E, com uma voz singular, que exalava o incenso do perdão público, foi nominando, um a um, os que se encontravam, até a noite anterior, detidos na cadeia pública:
— Senhor Raul, Coronel João Batista Ferrado, senhor Paulino Marlley, Senhor José Aguiar, Senhor José Alves...
De início, houve silêncio. Com pouco, puxado por quem não se sabe ainda, os perdoados foram saudados com um “pinicaço”. Sim, entre vivas e urras, um efusivo “pinicaço”. Todos aqueles os quais trouxeram o tal instrumento de alívio, cuidaram de esvaziá-los, e levantaram os mesmos entre a multidão, a baterem neles com suas bengalas, numa alegria de remissão incomum. De quando em vez, respingava umas gotas de urina sobre a assistência, contudo a alegria era tamanha que eles nem se importaram com tão estranho batismo.
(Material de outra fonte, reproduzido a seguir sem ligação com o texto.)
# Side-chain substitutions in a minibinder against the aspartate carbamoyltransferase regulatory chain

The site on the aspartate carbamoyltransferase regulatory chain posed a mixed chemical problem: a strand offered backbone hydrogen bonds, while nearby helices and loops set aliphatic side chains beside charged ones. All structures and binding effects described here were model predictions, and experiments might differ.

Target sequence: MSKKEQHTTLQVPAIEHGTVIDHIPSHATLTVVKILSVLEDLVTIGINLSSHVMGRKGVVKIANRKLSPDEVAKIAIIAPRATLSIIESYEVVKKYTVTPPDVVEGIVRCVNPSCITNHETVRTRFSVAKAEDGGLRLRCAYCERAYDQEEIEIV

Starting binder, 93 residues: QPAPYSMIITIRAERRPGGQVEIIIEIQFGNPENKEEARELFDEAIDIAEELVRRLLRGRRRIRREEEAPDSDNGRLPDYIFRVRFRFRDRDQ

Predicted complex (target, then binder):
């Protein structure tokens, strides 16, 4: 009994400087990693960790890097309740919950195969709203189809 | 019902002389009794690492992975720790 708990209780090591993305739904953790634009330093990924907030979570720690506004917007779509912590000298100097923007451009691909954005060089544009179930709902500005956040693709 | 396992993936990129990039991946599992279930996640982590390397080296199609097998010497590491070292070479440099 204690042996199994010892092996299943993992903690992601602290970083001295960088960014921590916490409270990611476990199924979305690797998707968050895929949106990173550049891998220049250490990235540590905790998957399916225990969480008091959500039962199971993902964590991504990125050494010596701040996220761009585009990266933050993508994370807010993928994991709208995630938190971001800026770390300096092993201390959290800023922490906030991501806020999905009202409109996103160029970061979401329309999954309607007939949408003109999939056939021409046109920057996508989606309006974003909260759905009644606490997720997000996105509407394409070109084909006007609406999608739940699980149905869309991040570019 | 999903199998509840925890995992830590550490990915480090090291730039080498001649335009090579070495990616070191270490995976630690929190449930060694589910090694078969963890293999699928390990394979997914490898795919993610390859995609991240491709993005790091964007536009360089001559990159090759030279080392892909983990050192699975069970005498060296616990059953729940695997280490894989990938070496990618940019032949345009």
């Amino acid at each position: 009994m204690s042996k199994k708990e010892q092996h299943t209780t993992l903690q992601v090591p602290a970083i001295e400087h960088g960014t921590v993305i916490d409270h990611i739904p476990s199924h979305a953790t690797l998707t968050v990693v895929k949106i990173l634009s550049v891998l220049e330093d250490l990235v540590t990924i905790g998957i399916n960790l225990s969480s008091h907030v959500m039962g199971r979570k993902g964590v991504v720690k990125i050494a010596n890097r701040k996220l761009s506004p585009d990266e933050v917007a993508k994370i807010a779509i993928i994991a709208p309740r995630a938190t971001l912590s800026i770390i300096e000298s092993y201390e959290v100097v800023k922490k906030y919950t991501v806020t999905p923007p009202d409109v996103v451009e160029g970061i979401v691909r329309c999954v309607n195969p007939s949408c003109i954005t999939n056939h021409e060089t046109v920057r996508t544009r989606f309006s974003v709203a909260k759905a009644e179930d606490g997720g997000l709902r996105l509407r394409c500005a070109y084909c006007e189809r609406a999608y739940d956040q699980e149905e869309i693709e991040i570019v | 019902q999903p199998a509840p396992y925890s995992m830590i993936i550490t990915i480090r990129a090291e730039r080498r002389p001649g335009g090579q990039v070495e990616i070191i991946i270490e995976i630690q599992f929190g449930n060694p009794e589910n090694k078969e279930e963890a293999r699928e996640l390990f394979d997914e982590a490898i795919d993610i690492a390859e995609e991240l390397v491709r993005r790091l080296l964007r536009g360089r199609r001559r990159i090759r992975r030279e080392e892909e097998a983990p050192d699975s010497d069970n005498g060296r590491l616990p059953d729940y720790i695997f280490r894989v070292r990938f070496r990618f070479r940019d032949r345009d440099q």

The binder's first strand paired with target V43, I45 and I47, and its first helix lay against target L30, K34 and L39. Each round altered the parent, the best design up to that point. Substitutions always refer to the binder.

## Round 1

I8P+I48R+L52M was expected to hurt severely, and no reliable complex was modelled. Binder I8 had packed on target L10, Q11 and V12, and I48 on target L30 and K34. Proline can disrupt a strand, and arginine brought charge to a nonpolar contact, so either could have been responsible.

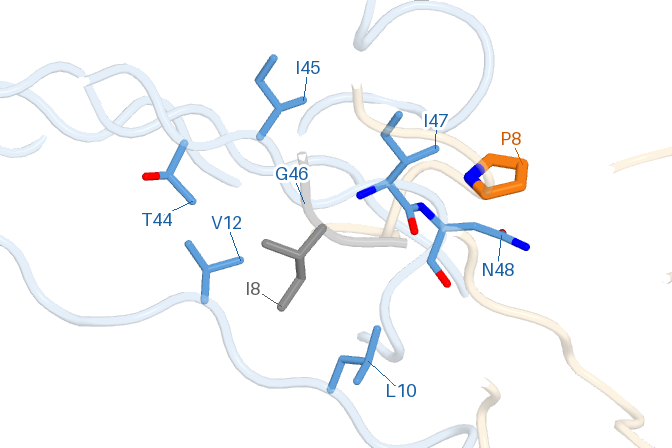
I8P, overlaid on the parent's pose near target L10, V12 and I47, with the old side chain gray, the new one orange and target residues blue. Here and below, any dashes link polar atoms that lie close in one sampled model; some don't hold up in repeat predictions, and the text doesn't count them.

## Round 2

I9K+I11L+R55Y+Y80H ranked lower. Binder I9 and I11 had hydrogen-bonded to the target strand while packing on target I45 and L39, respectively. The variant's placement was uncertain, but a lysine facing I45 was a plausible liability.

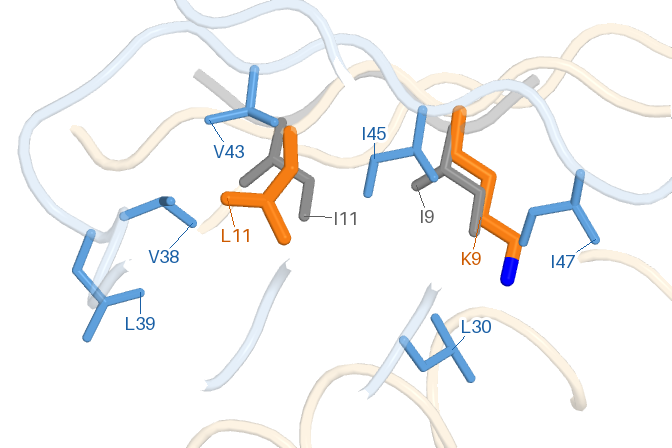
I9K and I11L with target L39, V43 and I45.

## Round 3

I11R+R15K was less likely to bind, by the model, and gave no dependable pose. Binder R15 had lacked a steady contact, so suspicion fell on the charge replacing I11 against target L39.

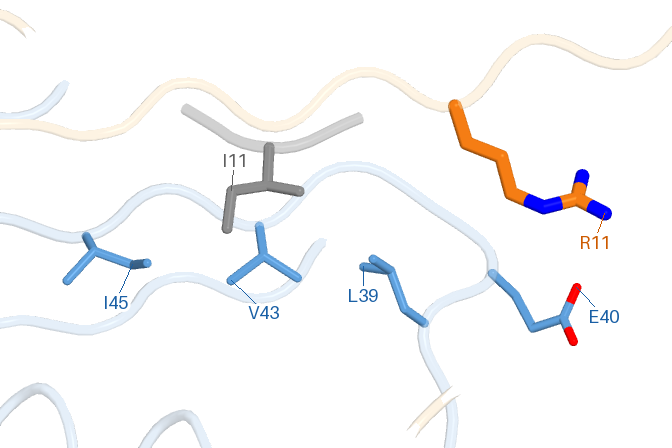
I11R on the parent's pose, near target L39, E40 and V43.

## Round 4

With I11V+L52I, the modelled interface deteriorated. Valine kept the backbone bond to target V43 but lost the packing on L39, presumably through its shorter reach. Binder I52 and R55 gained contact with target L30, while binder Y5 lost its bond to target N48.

Pompílio Traquino, o decano repórter policial da TV Xereta, cobria a matéria de longe, com um olho posto na cobertura da matéria e o outro, ressabiado que ainda estava, na direção do cacete de juá do Cabo Jacinto Gamão.
Houve um momento de muita apreensão na Praça e, diria até, de suspense, quando Seu Raul, cuja banca do jogo do bicho havia sido o foco das denúncias ou o leitmotiv para alguns dos nossos capítulos, pediu a palavra:
— Fiquei muito sentido. Muito sentido, não posso negar, quando me levaram preso. Pior, não me imaginava nunca por detrás das grades.
Uma lágrima traiçoeira escorregou pela face marcada pelas rugas do velho senhor. A plateia, como se em solidariedade, lacrimejou também.
— Lá — continuou Raul —, quando me vi cercado de vários amigos e outros por mim pouco conhecidos, descobri que a vida não se resume apenas a minha pensão nem a minha banca de jogos. Na solidão, meu povo, se conhece o tutano dos verdadeiros homens. Nesses poucos dias, senti saudade dos meus. Isto não posso negar. Sem falar da minha rede, do meu canto, da minha querida companheira.
Outra lágrima no orador. Outra lágrima na face dos presentes.
— Depois de tudo o que ouvi aqui. Depois de tudo o que eu vivi lá. Eu... perdoo. E tenho dito.
Neste exato momento, a irradiadora sapecou um forró pé de serra, na voz e na cadência da sanfona do inesquecível Dominguinhos: “Olha que isso aqui tá muito bom/ Isso aqui tá bom demais...”
Menino, foi como se um tiro na boiada. As meninas do Caneco Amassado levantaram a saia, tiraram os marmanjos para dançar... e tudo caiu numa festa braba. Rolou a noite toda. Dela, segundo relatos duvidosos dos historiadores provincianos, participaram velhos, jovens, crianças, cachorros e papagaios.
Nada melhor para expiar a dor e o sofrimento do nordestino, bem como para agir como unção de um novo tempo, de que uma boa festança.
Licânia amanheceu como se com a moral lavada e enxaguada. Os burros, na Praça do Poeta; as lavadeiras, rumo à Pedra da Luzia; os comerciantes, a se prepararem para a feira. O sino da Matriz ainda silente, como se com preguiça de acordar aquele povo depois de tão sublime conciliação.